--- Information given ---

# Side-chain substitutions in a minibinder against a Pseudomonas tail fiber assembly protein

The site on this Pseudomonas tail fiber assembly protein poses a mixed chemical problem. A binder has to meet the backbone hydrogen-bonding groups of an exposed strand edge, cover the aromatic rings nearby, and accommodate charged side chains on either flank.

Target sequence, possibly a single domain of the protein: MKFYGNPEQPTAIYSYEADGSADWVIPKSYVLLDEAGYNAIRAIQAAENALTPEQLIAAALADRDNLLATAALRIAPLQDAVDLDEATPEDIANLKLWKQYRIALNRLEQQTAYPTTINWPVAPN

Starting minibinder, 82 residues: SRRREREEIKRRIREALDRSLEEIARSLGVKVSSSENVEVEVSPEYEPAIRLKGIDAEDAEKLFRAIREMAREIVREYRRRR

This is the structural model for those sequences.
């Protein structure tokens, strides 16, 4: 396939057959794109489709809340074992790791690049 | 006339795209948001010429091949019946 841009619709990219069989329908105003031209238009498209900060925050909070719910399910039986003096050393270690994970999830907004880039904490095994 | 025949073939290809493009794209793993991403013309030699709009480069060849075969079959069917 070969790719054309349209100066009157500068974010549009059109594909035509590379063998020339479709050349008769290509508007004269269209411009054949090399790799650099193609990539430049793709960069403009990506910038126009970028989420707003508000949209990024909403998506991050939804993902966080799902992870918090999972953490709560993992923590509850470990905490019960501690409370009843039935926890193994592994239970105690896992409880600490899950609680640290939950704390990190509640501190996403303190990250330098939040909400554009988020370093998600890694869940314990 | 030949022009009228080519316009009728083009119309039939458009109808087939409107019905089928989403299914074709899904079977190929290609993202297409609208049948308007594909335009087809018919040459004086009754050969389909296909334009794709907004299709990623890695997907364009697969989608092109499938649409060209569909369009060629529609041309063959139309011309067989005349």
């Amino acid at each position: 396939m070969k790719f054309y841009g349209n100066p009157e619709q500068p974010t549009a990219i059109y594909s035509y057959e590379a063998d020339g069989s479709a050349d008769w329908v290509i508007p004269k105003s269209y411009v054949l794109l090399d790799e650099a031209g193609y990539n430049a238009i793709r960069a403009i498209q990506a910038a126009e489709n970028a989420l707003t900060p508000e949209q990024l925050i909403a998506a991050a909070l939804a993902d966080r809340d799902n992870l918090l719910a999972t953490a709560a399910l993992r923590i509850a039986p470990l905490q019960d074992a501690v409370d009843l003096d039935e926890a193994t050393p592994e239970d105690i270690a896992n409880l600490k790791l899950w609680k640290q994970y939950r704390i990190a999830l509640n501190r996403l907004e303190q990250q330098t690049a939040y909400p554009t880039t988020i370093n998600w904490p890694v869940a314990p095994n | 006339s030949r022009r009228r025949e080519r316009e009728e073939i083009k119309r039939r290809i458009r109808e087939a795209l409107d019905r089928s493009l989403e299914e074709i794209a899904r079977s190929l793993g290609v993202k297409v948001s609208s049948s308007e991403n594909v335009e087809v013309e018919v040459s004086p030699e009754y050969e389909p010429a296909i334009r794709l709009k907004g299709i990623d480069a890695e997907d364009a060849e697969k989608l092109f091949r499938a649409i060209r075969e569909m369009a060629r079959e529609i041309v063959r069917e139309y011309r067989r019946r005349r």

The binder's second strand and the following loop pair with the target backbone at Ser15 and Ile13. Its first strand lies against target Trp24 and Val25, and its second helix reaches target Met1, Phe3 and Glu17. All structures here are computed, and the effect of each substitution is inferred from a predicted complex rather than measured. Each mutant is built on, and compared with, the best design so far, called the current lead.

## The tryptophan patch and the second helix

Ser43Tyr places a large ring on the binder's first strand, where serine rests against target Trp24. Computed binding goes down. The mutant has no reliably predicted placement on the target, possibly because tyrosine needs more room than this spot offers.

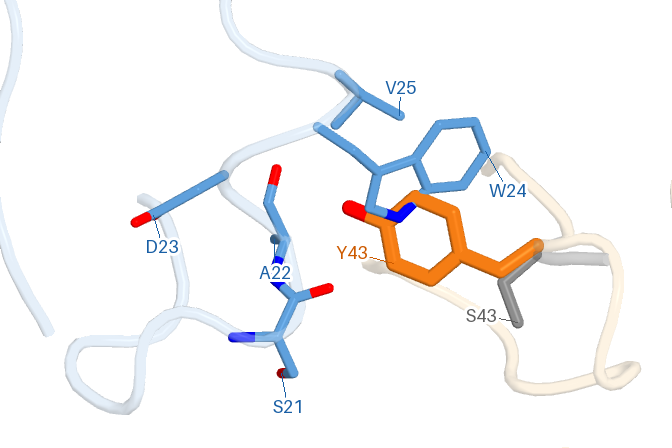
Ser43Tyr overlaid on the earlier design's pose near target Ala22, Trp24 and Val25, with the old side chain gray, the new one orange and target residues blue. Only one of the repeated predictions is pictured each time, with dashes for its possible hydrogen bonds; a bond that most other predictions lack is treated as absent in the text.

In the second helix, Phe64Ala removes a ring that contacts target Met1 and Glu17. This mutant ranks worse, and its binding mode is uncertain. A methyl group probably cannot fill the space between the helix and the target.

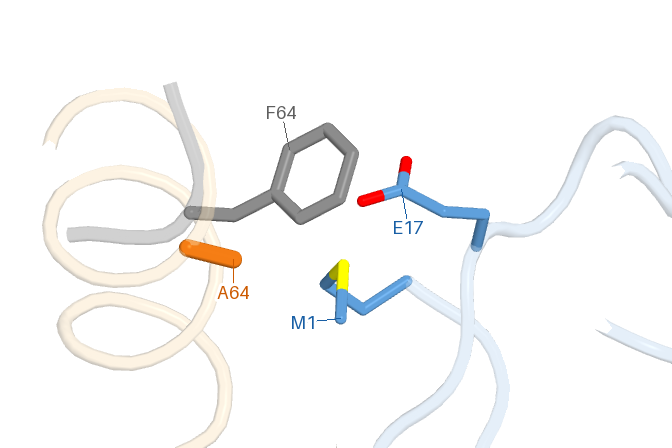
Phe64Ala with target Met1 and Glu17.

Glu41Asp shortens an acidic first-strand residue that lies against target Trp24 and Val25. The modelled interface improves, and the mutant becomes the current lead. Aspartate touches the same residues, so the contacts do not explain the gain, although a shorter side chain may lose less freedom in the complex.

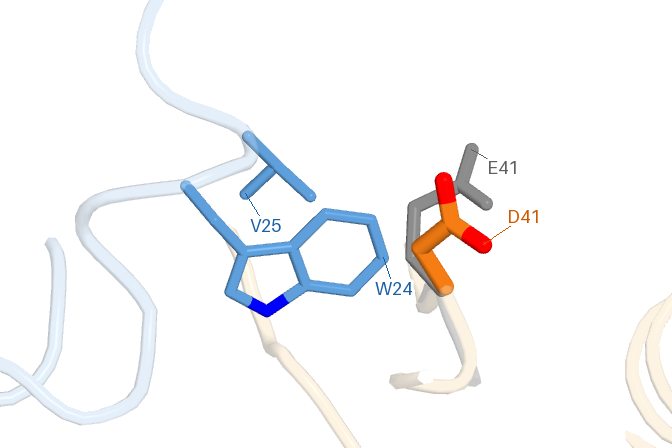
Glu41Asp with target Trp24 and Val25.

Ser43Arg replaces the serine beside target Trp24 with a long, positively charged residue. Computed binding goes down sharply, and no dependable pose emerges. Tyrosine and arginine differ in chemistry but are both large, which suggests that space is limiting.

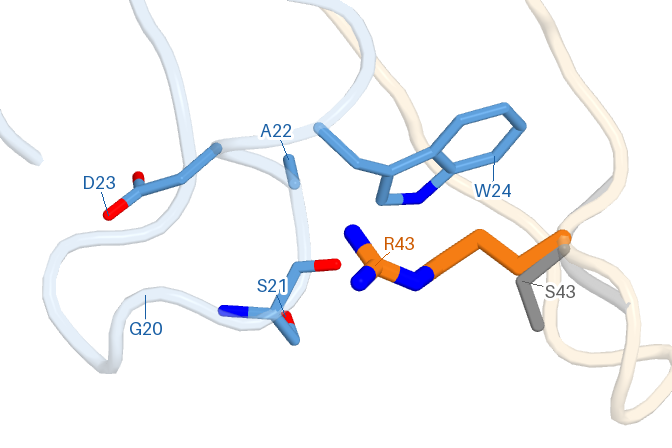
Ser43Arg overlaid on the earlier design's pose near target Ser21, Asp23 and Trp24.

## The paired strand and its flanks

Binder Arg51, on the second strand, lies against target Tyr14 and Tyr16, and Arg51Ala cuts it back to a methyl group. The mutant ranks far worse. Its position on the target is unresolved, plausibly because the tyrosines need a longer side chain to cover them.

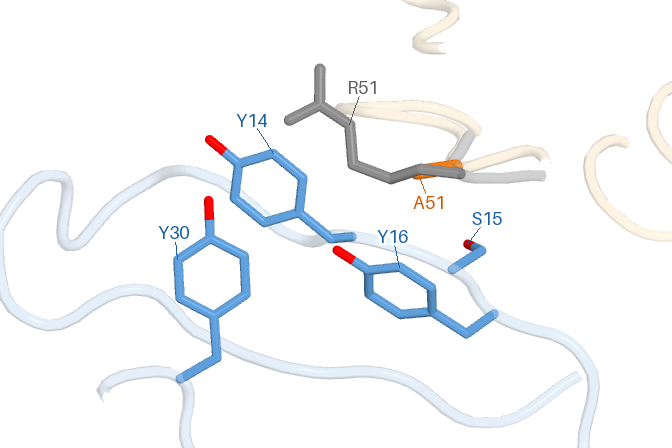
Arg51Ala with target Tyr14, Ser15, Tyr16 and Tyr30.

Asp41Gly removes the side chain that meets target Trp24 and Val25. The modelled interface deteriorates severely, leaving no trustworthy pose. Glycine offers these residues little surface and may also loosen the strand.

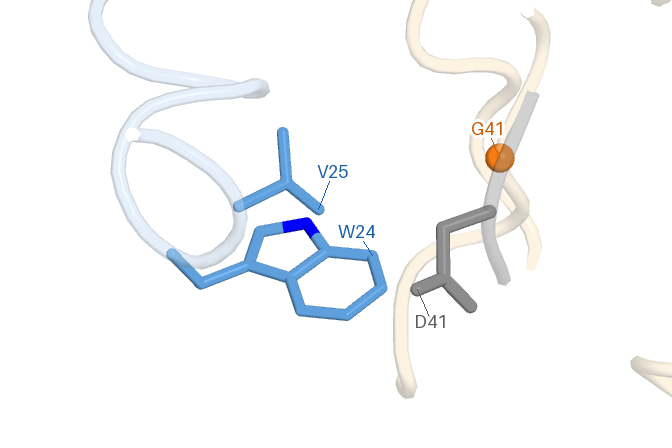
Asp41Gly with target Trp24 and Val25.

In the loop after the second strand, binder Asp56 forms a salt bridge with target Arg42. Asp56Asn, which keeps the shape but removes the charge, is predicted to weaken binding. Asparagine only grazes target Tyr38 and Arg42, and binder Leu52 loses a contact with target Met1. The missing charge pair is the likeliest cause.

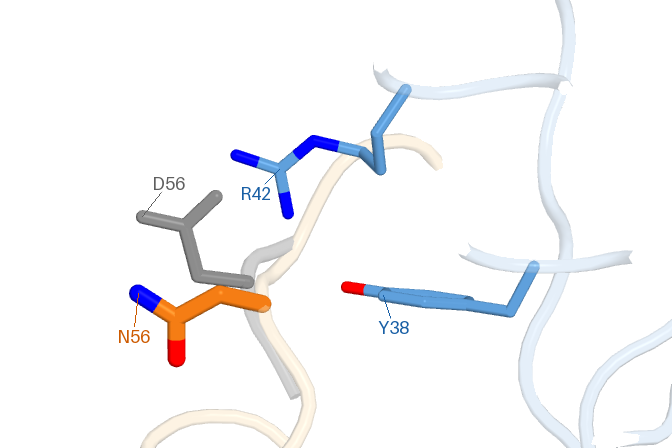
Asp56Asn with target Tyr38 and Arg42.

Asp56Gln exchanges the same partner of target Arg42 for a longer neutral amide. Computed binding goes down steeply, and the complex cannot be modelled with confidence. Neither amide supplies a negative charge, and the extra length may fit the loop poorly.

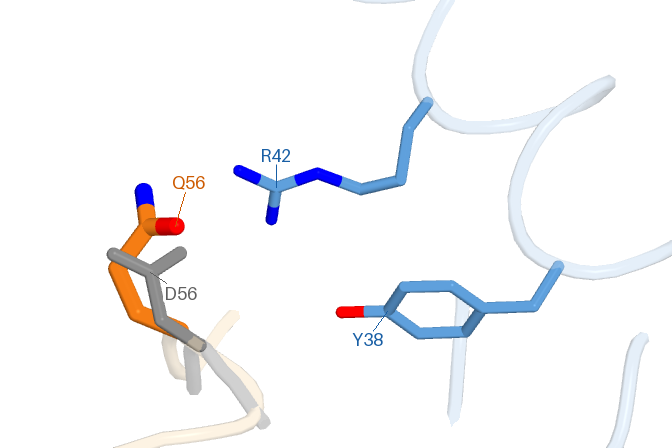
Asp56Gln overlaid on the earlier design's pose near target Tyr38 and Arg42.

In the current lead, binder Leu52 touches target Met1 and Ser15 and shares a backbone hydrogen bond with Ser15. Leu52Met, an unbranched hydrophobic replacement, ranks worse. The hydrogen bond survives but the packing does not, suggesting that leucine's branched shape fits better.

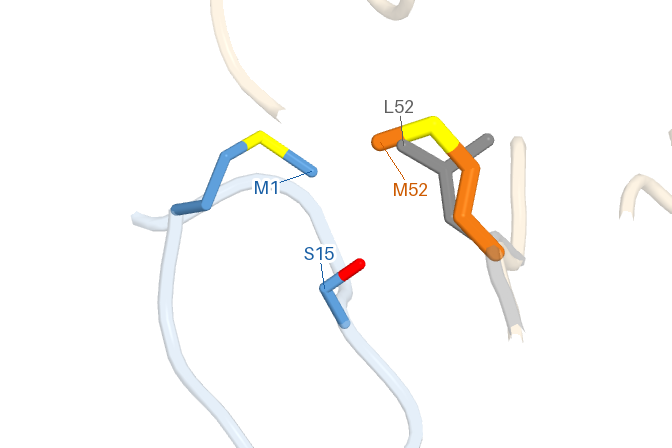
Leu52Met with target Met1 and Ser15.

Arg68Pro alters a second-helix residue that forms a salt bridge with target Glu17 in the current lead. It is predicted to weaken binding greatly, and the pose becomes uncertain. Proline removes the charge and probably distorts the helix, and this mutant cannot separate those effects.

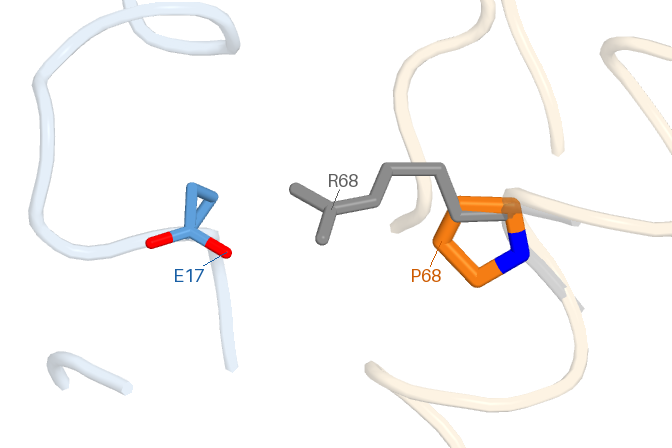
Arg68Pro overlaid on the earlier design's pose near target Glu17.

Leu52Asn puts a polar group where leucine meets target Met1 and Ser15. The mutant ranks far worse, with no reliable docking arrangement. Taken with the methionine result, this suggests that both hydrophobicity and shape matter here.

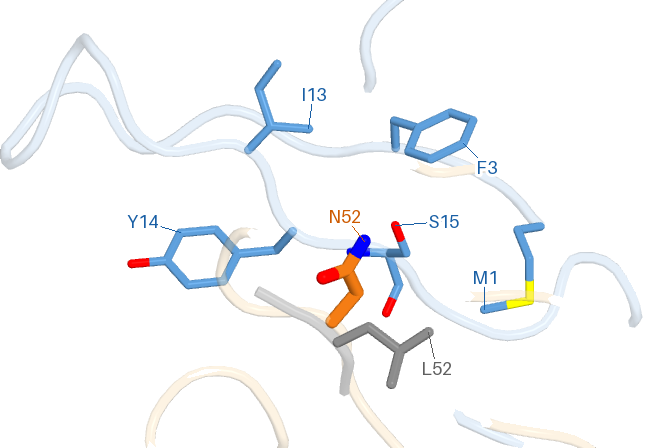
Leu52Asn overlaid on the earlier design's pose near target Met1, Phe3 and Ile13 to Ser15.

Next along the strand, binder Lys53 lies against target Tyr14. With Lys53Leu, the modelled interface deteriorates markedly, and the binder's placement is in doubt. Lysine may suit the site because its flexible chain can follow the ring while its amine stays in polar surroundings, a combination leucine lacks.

---

The problem: All lines of the records containing "longer" should be shown.

Finished task:
Binder Arg51, on the second strand, lies against target Tyr14 and Tyr16, and Arg51Ala cuts it back to a methyl group. The mutant ranks far worse. Its position on the target is unresolved, plausibly because the tyrosines need a longer side chain to cover them.
Asp56Gln exchanges the same partner of target Arg42 for a longer neutral amide. Computed binding goes down steeply, and the complex cannot be modelled with confidence. Neither amide supplies a negative charge, and the extra length may fit the loop poorly.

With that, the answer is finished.